With that in mind, here’s the forecast at three days out, with some strategies for finding the clear skies on Monday.

The forecast

The cloud forecast has actually been remarkably consistent for the last several days, in general terms. Texas has looked rather poor for visibility, the central region of the United States including bits of Missouri, Arkansas, Illinois, and Indiana have looked fairly good, areas along Lake Erie have been iffy, and the northeastern United States has looked optimal.

Our highest confidence area is northern New York, Vermont, New Hampshire, and Maine. The reason is that high pressure will be firmly in place for these locations on Monday, virtually guaranteeing mostly sunny skies. If you want to be confident of seeing the eclipse in North America, this is the place to be. But there is a catch—isn’t there always? A snowstorm this week, which may persist into Saturday morning, has made travel difficult. Conditions should improve by Sunday, however.

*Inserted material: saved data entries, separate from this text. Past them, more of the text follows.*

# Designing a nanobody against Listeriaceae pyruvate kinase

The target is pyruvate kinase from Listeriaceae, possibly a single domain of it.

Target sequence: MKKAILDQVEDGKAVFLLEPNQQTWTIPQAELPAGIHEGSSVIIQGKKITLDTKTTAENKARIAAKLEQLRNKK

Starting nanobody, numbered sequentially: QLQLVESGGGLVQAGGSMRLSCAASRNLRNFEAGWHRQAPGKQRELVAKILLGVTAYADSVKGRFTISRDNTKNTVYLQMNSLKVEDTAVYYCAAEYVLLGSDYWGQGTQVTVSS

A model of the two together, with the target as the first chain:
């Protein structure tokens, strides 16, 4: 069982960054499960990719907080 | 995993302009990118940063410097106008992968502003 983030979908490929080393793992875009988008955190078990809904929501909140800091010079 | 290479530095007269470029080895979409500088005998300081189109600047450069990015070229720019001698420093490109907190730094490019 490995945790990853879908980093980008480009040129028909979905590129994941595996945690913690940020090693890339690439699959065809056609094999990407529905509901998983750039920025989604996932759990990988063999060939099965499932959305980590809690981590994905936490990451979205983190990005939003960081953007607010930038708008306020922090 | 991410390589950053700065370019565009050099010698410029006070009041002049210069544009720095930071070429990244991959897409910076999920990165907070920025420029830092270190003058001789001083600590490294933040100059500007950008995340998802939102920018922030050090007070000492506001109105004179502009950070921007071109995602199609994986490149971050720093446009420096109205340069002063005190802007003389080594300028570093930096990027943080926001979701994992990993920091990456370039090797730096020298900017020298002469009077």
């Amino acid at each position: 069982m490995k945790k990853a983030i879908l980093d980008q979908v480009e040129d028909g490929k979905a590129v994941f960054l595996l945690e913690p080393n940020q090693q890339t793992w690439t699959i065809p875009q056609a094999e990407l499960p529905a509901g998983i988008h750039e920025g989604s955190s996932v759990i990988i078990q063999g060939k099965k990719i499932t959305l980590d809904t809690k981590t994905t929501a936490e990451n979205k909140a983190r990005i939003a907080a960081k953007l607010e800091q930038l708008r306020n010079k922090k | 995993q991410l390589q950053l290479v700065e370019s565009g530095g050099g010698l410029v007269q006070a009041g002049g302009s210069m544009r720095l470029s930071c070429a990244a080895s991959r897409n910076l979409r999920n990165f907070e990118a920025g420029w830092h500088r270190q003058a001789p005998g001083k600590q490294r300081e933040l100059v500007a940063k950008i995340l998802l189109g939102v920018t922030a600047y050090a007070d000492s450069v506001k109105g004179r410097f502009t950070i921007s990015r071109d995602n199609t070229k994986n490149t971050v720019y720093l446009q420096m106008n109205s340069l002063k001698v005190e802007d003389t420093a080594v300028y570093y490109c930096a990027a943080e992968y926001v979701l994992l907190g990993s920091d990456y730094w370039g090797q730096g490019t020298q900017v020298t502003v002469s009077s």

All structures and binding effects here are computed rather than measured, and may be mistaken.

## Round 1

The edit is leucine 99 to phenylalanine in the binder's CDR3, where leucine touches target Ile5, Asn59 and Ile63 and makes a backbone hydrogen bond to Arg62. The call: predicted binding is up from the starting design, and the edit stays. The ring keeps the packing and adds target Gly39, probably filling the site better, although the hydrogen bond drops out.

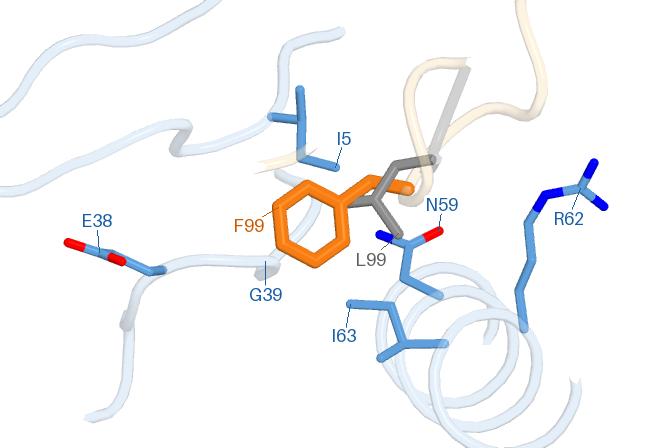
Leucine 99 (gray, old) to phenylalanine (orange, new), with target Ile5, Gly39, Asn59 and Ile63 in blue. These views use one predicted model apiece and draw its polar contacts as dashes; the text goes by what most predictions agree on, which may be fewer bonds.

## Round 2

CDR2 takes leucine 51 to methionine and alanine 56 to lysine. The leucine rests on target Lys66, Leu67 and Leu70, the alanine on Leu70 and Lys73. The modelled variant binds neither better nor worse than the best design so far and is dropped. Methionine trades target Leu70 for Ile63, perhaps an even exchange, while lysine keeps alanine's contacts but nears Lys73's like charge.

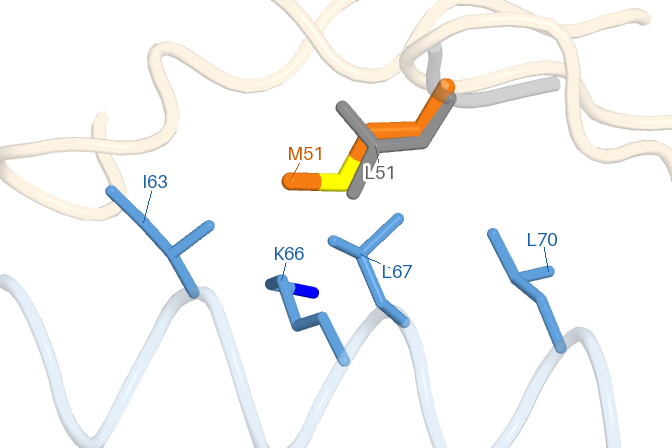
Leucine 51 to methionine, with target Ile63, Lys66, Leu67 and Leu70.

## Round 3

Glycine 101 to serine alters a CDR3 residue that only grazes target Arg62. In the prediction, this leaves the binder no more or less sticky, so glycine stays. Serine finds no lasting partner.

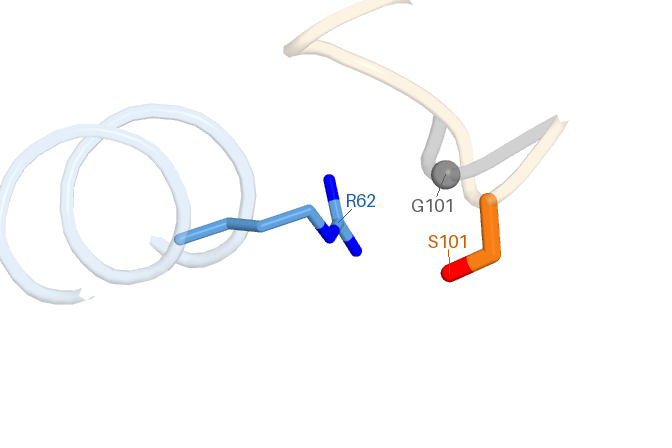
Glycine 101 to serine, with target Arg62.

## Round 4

Rising pressures in the central United States will also make for good viewing conditions. The band of totality running from Northern Arkansas through Indiana is not guaranteed to have clear skies, but the odds are favorable for most locations here.

The Lake Erie region, including Cleveland, is probably the biggest wildcard in the national forecast. The atmospheric setup here is fairly complex, with the region just on the edge of high pressure ridging that will help keep skies clear. I’d be cautiously optimistic.

Finally there’s Texas. The forecast overall has been poor since I’ve began tracking it for the last two weeks. (And as I live in Texas, I’ve been following it closely.) The global models with the best predictive value—the European-based ECMWF and US-based GFS—have shown consistently cloudy skies across much of the state on Monday, with a non-zero chance of rain. I do think there will be some breaks in the clouds at the time of the eclipse, perhaps in locations near Dallas or to the west of Austin, and hopefully some of the cloud cover will be thin, high clouds. But whereas the skies at night are big and bright in Texas, the solar eclipse viewing conditions might just bite.

Some strategies for Monday

There are a lot of helpful resources online for tracking cloud cover over the weekend. One of the best hacks is to search the web for the nearest city or town, i.e. “NWS Cleveland, Ohio” and find the “forecaster discussion” section of the National Weather Service website. This will give you a credible local forecaster’s outlook on conditions. Most have been doing a great job of providing eclipse context in twice-daily discussions.

A meteorologist at the University of Oklahoma, Tomer Burg, has set up an excellent website to provide both an overview of the eclipse and a probabilistic outlook for localized conditions. Your best bets are the national blend of models forecast for average cloud cover (direct link), and a city dashboard that provides key information for more than 100 locations about precise eclipse timing and sky cover.

Good luck, Austin!

Enlarge / Good luck, Austin!

Tomer Burg

Finally, if you’re in the path of totality and are expected to have partly to mostly cloudy skies, don’t despair. There’s always a chance the forecast will change, even a few days out. There’s always a chance for a break in the clouds at the right time. There’s always a chance the clouds will be thin and high, with the disk of the Sun shining through.

And finally, if it is thickly overcast, it will still get eerily dark outside in the middle of the day. It will get noticeably colder. Animals will do nighttime things. So it will be special, but unfortunately not special.